A Norfolk care home is pioneering a fresh approach to wellbeing that makes it the shared responsibility of every member of its team
A Norfolk care home is pioneering a fresh approach to wellbeing that makes it the shared responsibility of every member of its team – from manager to domestic - to keep residents active and content. The staff at Brooke House care home, in Brooke, near Norwich, have been learning from wellbeing coordinator Amber Darbyshire how meaningful activities can be as simple as helping with the dusting or peeling vegetables to painting a fence or weeding the garden; they all help to reconnect people with their former lives. A programme devised by Oomph, a company which specialises in the wellbeing of elderly people, is being trialled at Brooke House and will be rolled out to other Kingsley Healthcare homes if it proves successful. Kingsley operations manager Helen Gosling said: “Organising activities cannot just be the job of activities coordinators; they can lead and co-ordinate but there has to be a whole team approach.
“This is something that we are already familiar with at Kingsley but the Oomph training takes things to a new level.” Ms.
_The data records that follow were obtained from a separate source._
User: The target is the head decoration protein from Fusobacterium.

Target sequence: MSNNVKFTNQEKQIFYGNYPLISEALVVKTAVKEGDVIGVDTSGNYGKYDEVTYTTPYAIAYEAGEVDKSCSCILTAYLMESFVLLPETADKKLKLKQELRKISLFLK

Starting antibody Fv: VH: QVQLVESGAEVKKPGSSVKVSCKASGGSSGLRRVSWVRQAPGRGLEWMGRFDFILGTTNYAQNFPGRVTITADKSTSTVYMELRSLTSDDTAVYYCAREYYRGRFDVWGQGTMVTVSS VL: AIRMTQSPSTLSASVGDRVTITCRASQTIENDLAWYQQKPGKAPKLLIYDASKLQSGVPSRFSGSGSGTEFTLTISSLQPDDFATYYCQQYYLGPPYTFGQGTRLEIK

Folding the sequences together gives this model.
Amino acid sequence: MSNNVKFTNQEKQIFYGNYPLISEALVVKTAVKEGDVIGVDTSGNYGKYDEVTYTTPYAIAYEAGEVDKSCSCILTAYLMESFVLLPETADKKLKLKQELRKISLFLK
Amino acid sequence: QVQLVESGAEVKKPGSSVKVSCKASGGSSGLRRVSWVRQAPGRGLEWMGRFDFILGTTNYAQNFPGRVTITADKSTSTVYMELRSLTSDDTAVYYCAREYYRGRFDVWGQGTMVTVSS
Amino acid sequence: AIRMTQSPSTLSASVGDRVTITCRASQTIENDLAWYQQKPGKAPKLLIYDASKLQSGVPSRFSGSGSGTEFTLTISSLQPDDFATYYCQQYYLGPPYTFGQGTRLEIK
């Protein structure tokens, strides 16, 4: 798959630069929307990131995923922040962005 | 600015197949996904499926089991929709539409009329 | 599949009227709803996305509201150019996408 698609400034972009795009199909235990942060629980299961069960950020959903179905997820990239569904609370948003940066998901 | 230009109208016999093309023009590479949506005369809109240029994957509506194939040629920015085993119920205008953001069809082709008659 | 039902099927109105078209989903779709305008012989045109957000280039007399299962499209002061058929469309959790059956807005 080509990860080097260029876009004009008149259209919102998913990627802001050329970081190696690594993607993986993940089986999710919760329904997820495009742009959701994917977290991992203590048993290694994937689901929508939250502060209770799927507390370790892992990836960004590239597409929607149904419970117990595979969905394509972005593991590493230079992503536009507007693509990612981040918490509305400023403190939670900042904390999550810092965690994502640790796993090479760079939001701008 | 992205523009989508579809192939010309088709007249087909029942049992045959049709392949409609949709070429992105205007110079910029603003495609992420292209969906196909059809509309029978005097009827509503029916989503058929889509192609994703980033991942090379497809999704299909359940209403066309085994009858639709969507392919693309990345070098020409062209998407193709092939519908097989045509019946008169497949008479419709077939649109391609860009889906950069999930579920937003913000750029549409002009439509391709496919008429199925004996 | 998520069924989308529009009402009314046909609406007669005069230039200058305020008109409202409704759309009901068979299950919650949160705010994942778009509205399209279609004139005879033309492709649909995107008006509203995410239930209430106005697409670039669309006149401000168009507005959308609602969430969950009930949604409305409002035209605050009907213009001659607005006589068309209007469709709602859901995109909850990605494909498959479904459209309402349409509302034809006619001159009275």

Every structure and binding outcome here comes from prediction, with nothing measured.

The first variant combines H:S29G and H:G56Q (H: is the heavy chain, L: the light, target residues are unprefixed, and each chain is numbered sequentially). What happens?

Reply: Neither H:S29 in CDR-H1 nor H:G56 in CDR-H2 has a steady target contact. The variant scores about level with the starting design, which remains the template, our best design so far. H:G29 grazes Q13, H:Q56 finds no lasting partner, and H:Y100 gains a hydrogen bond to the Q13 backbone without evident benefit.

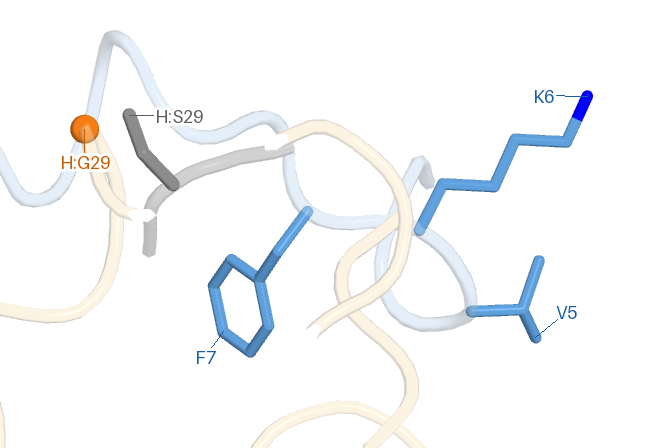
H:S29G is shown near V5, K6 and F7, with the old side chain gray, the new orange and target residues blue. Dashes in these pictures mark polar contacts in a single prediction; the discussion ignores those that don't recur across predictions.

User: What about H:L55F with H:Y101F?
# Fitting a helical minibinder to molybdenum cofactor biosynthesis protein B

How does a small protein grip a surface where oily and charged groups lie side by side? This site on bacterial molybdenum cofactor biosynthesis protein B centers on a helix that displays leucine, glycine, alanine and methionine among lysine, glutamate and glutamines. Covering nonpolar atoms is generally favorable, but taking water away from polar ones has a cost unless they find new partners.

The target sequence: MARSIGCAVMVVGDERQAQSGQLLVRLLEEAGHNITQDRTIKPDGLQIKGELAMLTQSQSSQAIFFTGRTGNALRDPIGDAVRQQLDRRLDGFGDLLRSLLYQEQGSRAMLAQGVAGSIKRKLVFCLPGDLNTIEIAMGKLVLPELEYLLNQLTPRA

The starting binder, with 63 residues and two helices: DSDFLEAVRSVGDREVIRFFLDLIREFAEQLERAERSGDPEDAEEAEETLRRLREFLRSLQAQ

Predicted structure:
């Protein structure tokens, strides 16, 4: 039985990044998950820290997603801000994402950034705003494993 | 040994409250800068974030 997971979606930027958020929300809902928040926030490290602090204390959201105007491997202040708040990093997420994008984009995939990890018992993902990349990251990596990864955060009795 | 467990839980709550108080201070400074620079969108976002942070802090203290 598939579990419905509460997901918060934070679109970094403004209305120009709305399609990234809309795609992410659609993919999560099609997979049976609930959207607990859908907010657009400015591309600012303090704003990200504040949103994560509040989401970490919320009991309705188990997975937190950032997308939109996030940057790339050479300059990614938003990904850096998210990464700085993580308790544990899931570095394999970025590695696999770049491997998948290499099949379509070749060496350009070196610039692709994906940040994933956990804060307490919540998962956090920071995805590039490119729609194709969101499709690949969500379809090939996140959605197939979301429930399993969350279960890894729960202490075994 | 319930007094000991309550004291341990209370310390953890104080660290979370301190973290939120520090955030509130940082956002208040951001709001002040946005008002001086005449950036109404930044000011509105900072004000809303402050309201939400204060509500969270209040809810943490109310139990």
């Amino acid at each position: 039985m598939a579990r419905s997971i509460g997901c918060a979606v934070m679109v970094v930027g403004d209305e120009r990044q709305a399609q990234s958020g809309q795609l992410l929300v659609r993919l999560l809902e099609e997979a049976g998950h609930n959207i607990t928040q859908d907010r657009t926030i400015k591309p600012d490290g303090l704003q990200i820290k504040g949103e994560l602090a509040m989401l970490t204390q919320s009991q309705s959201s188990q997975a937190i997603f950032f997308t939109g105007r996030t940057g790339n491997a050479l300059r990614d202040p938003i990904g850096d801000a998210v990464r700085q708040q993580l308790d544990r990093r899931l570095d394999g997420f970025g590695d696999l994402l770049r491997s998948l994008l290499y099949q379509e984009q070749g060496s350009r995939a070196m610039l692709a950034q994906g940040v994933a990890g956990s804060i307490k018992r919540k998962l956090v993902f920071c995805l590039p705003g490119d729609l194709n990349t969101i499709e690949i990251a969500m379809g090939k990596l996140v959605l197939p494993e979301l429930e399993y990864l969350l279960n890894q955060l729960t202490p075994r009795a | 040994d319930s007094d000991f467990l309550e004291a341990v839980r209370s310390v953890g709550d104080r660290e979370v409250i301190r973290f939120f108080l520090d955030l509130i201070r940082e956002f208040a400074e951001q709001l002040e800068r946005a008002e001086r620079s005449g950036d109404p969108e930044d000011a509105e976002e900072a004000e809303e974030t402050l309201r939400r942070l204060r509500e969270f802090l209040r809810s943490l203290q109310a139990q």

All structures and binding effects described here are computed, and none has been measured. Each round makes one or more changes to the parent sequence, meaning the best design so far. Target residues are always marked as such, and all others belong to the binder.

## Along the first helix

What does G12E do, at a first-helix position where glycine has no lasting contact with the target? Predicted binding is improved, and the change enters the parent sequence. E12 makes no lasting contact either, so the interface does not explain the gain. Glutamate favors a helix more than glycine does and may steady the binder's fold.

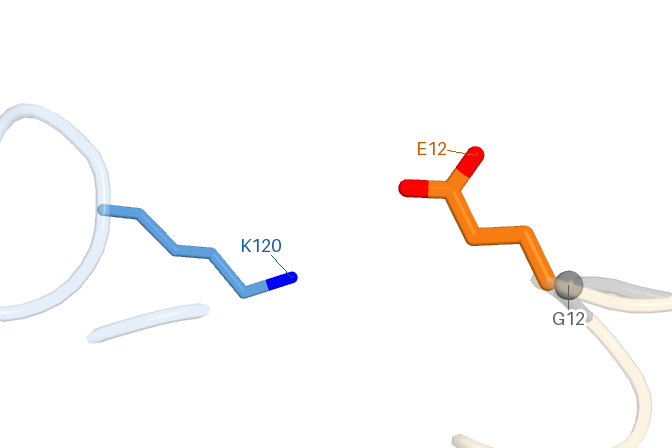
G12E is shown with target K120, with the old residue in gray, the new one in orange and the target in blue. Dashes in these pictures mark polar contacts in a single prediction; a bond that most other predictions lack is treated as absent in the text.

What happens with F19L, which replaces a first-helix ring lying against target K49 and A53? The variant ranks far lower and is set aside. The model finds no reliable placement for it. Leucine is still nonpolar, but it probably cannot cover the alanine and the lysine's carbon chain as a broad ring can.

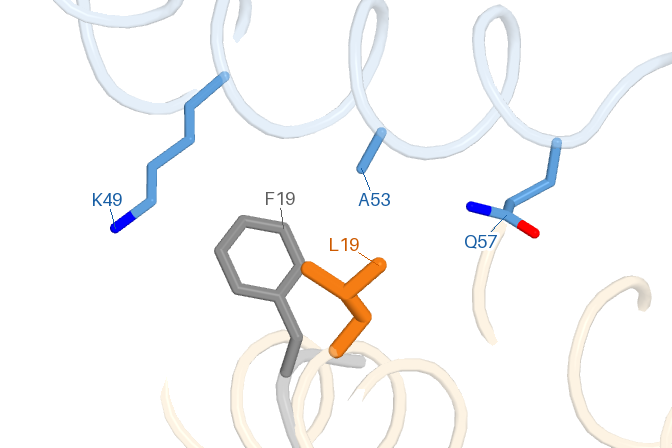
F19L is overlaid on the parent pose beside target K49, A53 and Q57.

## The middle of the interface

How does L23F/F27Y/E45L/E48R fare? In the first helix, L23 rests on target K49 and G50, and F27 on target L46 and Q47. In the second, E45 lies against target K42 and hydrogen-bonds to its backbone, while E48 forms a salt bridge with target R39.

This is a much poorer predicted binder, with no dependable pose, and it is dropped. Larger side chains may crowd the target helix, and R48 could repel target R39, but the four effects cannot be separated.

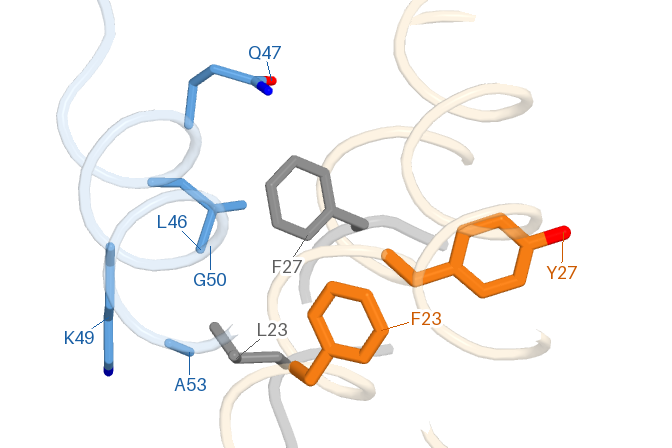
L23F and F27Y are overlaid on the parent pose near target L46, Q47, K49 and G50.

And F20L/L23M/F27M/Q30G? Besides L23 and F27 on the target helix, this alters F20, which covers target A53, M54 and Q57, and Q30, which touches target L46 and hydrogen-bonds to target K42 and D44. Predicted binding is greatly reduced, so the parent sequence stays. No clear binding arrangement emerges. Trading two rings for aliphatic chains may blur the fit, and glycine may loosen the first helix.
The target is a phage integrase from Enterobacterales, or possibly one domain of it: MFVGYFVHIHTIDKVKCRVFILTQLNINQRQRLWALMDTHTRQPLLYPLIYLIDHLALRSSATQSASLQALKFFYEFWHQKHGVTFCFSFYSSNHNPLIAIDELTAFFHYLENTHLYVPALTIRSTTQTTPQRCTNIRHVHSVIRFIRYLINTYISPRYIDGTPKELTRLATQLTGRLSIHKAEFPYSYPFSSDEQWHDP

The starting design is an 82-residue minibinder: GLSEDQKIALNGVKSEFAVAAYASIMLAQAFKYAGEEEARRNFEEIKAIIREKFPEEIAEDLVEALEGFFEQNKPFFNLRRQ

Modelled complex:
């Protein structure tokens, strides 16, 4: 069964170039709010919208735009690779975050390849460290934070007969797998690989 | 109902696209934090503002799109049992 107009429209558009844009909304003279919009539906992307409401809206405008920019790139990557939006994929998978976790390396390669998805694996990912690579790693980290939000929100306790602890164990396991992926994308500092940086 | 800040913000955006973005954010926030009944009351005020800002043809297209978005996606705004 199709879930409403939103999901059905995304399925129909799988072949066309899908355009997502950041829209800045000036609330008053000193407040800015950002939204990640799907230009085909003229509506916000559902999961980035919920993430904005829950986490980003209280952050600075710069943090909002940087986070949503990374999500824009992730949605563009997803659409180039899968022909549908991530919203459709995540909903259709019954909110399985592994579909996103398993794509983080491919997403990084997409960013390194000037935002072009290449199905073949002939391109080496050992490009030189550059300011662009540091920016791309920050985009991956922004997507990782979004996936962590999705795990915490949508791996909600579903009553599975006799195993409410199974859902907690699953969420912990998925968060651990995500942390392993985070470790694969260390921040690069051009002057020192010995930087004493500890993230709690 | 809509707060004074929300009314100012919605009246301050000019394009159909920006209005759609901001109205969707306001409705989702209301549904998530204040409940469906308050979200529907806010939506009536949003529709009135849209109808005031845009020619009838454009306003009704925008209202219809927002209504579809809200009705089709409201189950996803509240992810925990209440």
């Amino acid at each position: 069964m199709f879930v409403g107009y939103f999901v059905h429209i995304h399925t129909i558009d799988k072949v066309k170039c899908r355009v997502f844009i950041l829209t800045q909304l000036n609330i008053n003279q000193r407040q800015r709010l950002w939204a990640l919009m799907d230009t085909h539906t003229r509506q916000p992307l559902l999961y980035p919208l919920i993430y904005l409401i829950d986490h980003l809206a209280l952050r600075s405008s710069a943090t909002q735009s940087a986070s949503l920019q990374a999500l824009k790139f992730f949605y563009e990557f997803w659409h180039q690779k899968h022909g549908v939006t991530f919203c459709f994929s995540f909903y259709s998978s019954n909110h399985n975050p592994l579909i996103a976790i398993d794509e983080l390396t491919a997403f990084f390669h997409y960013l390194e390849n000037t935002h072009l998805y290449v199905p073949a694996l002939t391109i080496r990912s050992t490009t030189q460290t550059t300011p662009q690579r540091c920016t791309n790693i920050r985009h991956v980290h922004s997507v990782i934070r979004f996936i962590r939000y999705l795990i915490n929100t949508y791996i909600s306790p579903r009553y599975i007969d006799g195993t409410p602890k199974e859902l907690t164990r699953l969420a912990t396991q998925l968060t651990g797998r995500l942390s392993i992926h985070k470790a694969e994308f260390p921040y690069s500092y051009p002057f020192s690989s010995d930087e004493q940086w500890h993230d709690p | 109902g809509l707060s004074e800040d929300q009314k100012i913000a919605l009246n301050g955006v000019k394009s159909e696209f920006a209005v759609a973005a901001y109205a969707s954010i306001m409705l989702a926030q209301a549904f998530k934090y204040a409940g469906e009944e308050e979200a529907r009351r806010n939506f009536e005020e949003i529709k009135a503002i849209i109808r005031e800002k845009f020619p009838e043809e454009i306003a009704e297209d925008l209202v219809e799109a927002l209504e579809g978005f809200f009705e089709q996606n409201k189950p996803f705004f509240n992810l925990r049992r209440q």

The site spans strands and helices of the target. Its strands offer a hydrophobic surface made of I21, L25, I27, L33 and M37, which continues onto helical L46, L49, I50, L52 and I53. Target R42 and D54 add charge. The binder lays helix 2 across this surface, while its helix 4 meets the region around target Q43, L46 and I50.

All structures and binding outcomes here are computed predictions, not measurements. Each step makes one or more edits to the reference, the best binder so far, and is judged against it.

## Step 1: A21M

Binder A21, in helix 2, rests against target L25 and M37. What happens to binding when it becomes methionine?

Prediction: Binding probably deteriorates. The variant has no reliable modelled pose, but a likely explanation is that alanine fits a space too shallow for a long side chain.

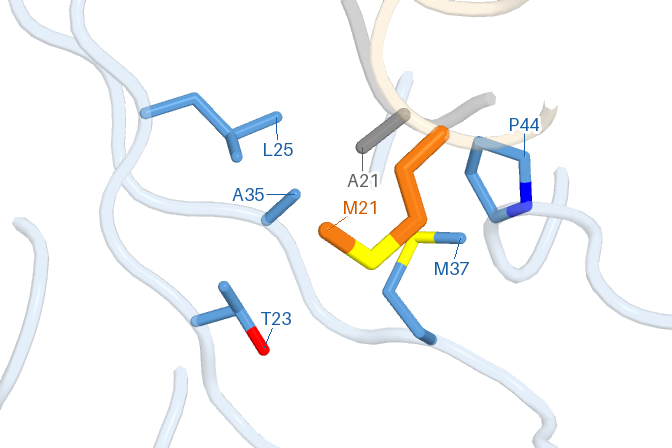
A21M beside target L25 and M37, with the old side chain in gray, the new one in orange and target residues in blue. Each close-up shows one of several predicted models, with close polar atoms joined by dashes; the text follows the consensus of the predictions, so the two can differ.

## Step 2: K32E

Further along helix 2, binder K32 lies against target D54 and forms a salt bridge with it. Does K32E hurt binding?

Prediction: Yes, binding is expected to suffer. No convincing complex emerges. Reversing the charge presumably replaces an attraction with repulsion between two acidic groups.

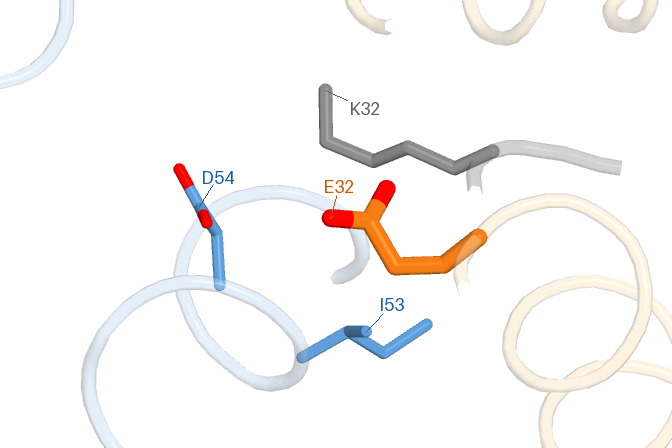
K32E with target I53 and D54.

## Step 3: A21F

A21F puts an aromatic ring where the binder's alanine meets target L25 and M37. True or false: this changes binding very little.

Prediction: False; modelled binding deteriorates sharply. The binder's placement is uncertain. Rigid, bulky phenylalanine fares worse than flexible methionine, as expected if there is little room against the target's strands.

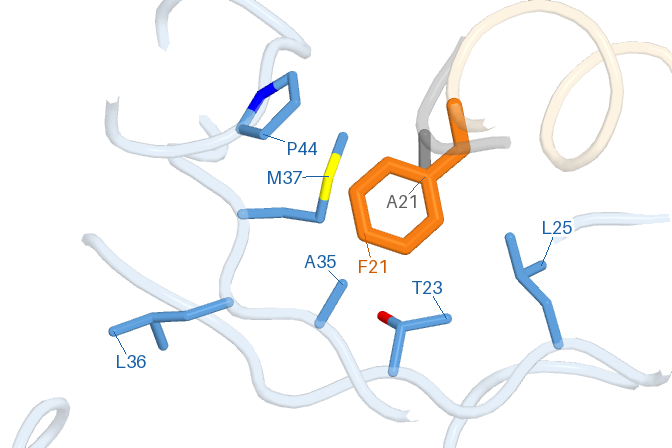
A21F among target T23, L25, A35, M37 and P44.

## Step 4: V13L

Darbyshire said: “My wider team training is about recognising that activities are not just things like bingo and arts and crafts that are structured for set times of the day. “They are any meaningful interactions with residents – and they should start from the moment they wake up to when they go to bed.” She said all members of staff could involve residents in their everyday work whether it was a housekeeper giving someone a duster or a laundry person asking people to pair up socks. “It is about turning everyday happenings into highlights. For some residents, it might make their day to help Brooke’s maintenance man Pete Lloyd paint a fence,” she said.
“If a member of staff is going to have a cup of tea with a resident, I’d say, ‘take them with you to make it’. There are some elements of making tea they can still do. It is all about inclusion.” Mrs. Gosling said: “We started this philosophy even at the recruitment stage for our new nursing home in Hadleigh. “Nurses for example don’t just give out medication and involve themselves in clinical matters; they engage in social activities such as taking someone for a walk in the garden. We are all in a home – the residents’ home – and it needs to be a homely environment.” As part of the Oomph training, staff are being instructed in how to oversee safe chair-based exercises. “It is fun and enjoyable with great music and gets everybody going,” said Ms. Darbyshire.